§ Task directions: Below is a block of records; reproduce all of them exactly and leave out any pictures.

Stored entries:
···

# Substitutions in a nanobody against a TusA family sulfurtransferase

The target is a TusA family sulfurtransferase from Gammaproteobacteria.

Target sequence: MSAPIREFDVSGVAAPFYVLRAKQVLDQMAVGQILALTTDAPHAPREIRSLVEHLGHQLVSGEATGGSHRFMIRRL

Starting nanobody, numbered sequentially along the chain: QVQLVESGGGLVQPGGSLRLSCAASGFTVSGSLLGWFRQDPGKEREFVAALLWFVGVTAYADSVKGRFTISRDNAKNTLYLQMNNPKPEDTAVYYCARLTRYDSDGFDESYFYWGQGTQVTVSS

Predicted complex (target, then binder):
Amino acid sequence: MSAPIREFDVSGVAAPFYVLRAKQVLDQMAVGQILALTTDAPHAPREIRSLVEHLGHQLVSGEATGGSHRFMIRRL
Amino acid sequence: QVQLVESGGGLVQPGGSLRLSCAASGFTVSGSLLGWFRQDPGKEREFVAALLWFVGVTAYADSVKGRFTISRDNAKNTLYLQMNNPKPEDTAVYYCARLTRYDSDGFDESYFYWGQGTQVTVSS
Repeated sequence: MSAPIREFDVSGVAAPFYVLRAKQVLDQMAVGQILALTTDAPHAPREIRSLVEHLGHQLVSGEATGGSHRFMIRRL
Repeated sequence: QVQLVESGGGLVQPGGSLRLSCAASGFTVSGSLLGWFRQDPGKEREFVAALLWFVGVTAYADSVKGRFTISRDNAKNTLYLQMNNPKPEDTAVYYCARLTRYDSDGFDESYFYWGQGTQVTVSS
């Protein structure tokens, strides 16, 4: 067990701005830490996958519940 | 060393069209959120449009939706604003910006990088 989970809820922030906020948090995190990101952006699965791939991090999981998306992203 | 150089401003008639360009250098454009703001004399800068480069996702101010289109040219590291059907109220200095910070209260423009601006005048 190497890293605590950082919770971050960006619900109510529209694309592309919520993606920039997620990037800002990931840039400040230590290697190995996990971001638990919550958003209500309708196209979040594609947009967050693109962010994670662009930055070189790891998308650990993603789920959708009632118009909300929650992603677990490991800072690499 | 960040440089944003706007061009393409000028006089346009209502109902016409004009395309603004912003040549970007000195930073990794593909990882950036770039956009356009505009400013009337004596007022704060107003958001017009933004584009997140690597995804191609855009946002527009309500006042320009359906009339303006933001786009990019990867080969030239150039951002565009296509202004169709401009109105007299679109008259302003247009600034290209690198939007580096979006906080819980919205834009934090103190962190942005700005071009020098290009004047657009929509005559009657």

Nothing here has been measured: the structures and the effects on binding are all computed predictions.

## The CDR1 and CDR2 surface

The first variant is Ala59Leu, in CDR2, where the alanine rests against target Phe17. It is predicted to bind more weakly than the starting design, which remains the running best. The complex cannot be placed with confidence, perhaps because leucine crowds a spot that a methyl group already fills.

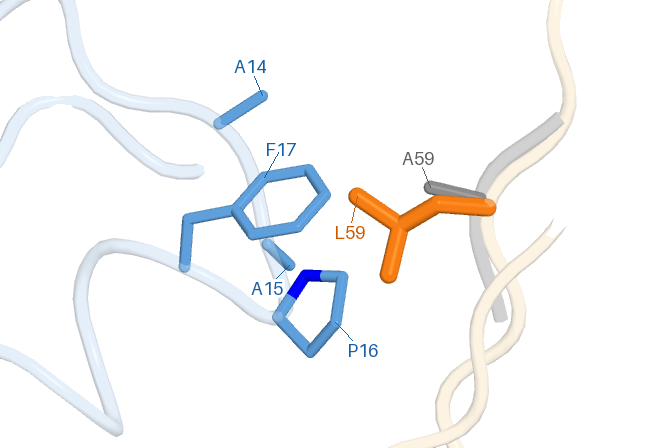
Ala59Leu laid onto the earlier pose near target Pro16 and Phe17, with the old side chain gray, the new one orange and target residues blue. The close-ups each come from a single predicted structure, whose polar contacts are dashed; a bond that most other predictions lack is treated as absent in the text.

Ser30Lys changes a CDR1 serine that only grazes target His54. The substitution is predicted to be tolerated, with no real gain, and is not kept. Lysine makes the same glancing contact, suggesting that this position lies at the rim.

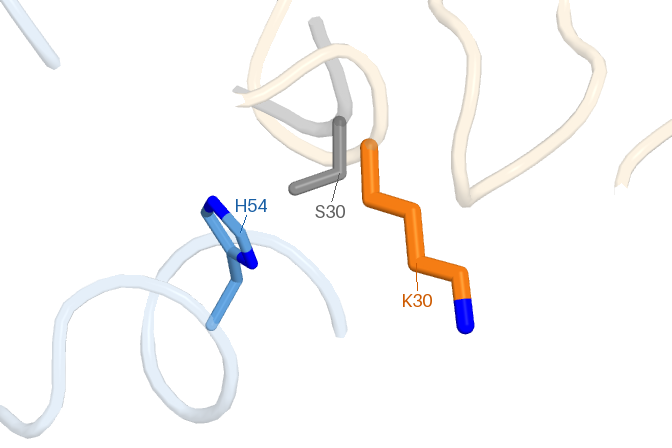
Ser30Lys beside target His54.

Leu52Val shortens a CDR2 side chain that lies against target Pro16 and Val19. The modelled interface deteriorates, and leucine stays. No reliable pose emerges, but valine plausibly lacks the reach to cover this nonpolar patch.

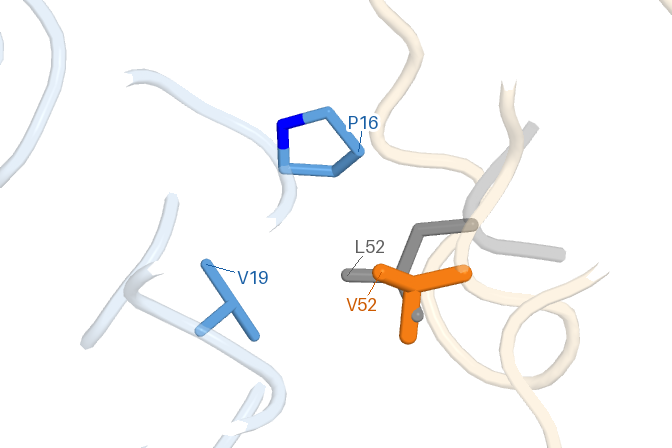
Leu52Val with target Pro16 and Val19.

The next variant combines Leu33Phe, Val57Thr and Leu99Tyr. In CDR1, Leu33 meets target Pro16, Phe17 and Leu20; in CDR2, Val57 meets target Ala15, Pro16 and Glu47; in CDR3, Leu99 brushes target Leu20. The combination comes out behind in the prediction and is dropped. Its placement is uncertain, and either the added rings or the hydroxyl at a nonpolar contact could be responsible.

···

§ Finished exercise:
# Substitutions in a nanobody against a TusA family sulfurtransferase

The target is a TusA family sulfurtransferase from Gammaproteobacteria.

Target sequence: MSAPIREFDVSGVAAPFYVLRAKQVLDQMAVGQILALTTDAPHAPREIRSLVEHLGHQLVSGEATGGSHRFMIRRL

Starting nanobody, numbered sequentially along the chain: QVQLVESGGGLVQPGGSLRLSCAASGFTVSGSLLGWFRQDPGKEREFVAALLWFVGVTAYADSVKGRFTISRDNAKNTLYLQMNNPKPEDTAVYYCARLTRYDSDGFDESYFYWGQGTQVTVSS

Predicted complex (target, then binder):
Amino acid sequence: MSAPIREFDVSGVAAPFYVLRAKQVLDQMAVGQILALTTDAPHAPREIRSLVEHLGHQLVSGEATGGSHRFMIRRL
Amino acid sequence: QVQLVESGGGLVQPGGSLRLSCAASGFTVSGSLLGWFRQDPGKEREFVAALLWFVGVTAYADSVKGRFTISRDNAKNTLYLQMNNPKPEDTAVYYCARLTRYDSDGFDESYFYWGQGTQVTVSS
Repeated sequence: MSAPIREFDVSGVAAPFYVLRAKQVLDQMAVGQILALTTDAPHAPREIRSLVEHLGHQLVSGEATGGSHRFMIRRL
Repeated sequence: QVQLVESGGGLVQPGGSLRLSCAASGFTVSGSLLGWFRQDPGKEREFVAALLWFVGVTAYADSVKGRFTISRDNAKNTLYLQMNNPKPEDTAVYYCARLTRYDSDGFDESYFYWGQGTQVTVSS
């Protein structure tokens, strides 16, 4: 067990701005830490996958519940 | 060393069209959120449009939706604003910006990088 989970809820922030906020948090995190990101952006699965791939991090999981998306992203 | 150089401003008639360009250098454009703001004399800068480069996702101010289109040219590291059907109220200095910070209260423009601006005048 190497890293605590950082919770971050960006619900109510529209694309592309919520993606920039997620990037800002990931840039400040230590290697190995996990971001638990919550958003209500309708196209979040594609947009967050693109962010994670662009930055070189790891998308650990993603789920959708009632118009909300929650992603677990490991800072690499 | 960040440089944003706007061009393409000028006089346009209502109902016409004009395309603004912003040549970007000195930073990794593909990882950036770039956009356009505009400013009337004596007022704060107003958001017009933004584009997140690597995804191609855009946002527009309500006042320009359906009339303006933001786009990019990867080969030239150039951002565009296509202004169709401009109105007299679109008259302003247009600034290209690198939007580096979006906080819980919205834009934090103190962190942005700005071009020098290009004047657009929509005559009657």

Nothing here has been measured: the structures and the effects on binding are all computed predictions.

## The CDR1 and CDR2 surface

The first variant is Ala59Leu, in CDR2, where the alanine rests against target Phe17. It is predicted to bind more weakly than the starting design, which remains the running best. The complex cannot be placed with confidence, perhaps because leucine crowds a spot that a methyl group already fills.

Ala59Leu laid onto the earlier pose near target Pro16 and Phe17, with the old side chain gray, the new one orange and target residues blue. The close-ups each come from a single predicted structure, whose polar contacts are dashed; a bond that most other predictions lack is treated as absent in the text.

Ser30Lys changes a CDR1 serine that only grazes target His54. The substitution is predicted to be tolerated, with no real gain, and is not kept. Lysine makes the same glancing contact, suggesting that this position lies at the rim.

Ser30Lys beside target His54.

Leu52Val shortens a CDR2 side chain that lies against target Pro16 and Val19. The modelled interface deteriorates, and leucine stays. No reliable pose emerges, but valine plausibly lacks the reach to cover this nonpolar patch.

Leu52Val with target Pro16 and Val19.

The next variant combines Leu33Phe, Val57Thr and Leu99Tyr. In CDR1, Leu33 meets target Pro16, Phe17 and Leu20; in CDR2, Val57 meets target Ala15, Pro16 and Glu47; in CDR3, Leu99 brushes target Leu20. The combination comes out behind in the prediction and is dropped. Its placement is uncertain, and either the added rings or the hydroxyl at a nonpolar contact could be responsible.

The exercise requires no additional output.